EXERCISE GOAL:
Find the string "with" in the entries and copy each line that has it.

[Records contained in a dataset]
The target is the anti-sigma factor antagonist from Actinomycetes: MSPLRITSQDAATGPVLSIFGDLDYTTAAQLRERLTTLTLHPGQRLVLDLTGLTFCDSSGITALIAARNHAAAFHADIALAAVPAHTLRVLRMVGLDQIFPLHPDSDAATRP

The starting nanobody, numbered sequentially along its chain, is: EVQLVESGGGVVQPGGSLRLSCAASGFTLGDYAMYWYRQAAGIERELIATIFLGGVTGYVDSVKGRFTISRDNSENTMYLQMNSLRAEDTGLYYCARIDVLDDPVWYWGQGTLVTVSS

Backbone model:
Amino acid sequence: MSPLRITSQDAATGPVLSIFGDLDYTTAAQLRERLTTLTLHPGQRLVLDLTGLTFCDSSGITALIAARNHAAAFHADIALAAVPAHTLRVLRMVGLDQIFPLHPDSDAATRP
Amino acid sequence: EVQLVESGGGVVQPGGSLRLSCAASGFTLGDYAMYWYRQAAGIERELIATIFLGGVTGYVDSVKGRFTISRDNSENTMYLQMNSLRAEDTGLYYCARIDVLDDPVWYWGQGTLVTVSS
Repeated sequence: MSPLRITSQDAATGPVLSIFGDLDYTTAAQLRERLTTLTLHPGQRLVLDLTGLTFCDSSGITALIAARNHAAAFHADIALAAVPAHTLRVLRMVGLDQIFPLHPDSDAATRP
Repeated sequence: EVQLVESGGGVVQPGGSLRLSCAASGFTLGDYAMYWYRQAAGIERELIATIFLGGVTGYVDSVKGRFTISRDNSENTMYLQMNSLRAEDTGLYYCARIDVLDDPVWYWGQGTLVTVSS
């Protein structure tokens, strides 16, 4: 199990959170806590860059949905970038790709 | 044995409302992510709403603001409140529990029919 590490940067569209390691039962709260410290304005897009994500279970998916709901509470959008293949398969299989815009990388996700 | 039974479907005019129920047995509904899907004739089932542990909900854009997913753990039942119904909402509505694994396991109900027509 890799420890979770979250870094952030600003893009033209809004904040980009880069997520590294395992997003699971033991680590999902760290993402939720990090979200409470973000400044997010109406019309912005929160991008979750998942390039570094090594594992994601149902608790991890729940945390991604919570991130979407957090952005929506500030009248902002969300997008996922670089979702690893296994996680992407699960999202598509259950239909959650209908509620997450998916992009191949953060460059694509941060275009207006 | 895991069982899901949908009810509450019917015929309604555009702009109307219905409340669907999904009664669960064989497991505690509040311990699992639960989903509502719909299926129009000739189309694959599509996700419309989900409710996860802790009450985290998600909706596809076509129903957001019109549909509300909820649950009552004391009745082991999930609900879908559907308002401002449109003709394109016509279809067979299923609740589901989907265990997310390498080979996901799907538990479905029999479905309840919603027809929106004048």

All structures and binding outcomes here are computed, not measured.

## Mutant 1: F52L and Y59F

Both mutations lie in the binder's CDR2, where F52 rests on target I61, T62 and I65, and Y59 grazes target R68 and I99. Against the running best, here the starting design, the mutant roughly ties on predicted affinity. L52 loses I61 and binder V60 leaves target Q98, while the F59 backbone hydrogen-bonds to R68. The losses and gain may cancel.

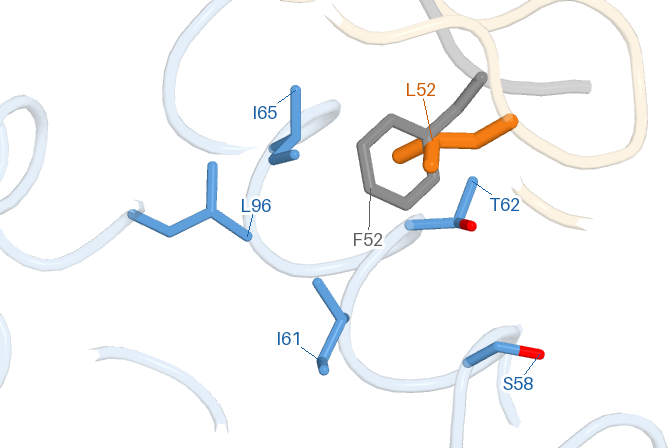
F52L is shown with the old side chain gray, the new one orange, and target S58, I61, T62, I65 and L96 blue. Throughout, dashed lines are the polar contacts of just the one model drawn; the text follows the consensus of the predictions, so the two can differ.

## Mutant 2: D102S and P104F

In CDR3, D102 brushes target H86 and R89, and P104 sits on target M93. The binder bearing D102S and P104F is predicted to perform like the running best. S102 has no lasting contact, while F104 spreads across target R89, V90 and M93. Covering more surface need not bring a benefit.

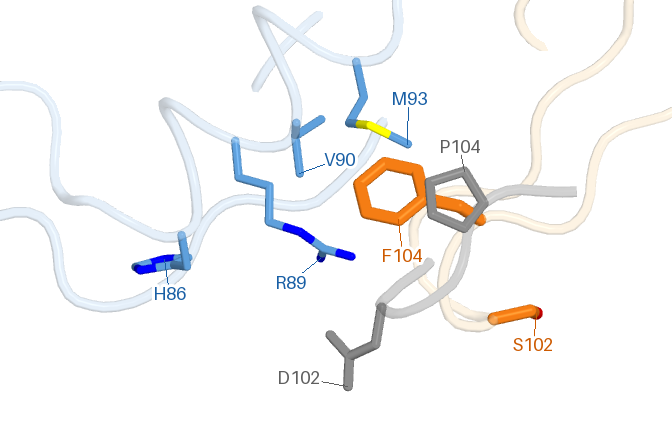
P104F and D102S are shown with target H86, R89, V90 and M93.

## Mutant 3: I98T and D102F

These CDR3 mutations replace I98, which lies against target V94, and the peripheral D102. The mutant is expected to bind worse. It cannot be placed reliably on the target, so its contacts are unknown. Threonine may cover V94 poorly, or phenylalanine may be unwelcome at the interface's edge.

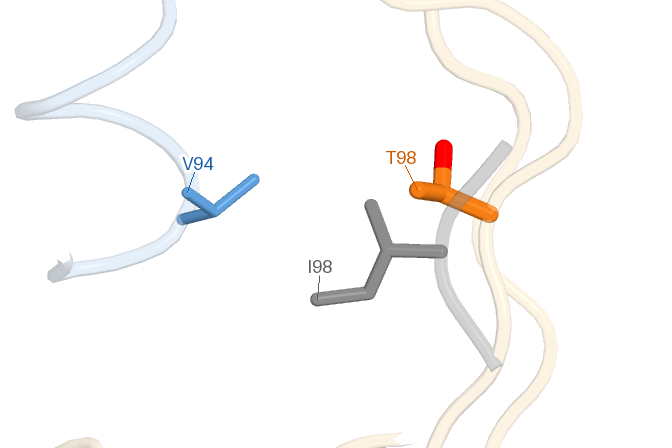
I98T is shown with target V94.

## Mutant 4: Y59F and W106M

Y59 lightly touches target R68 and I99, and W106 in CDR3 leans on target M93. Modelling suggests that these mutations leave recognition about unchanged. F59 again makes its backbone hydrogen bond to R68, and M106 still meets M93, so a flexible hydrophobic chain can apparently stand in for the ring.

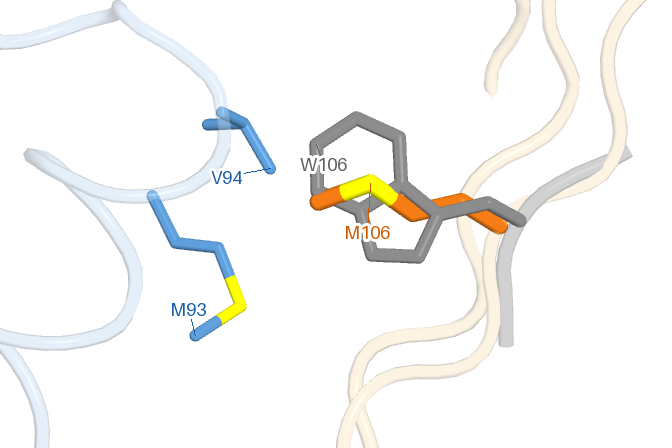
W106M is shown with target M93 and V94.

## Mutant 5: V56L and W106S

RESPONSE FOR THIS EXERCISE:
F52L is shown with the old side chain gray, the new one orange, and target S58, I61, T62, I65 and L96 blue. Throughout, dashed lines are the polar contacts of just the one model drawn; the text follows the consensus of the predictions, so the two can differ.
P104F and D102S are shown with target H86, R89, V90 and M93.
I98T is shown with target V94.
W106M is shown with target M93 and V94.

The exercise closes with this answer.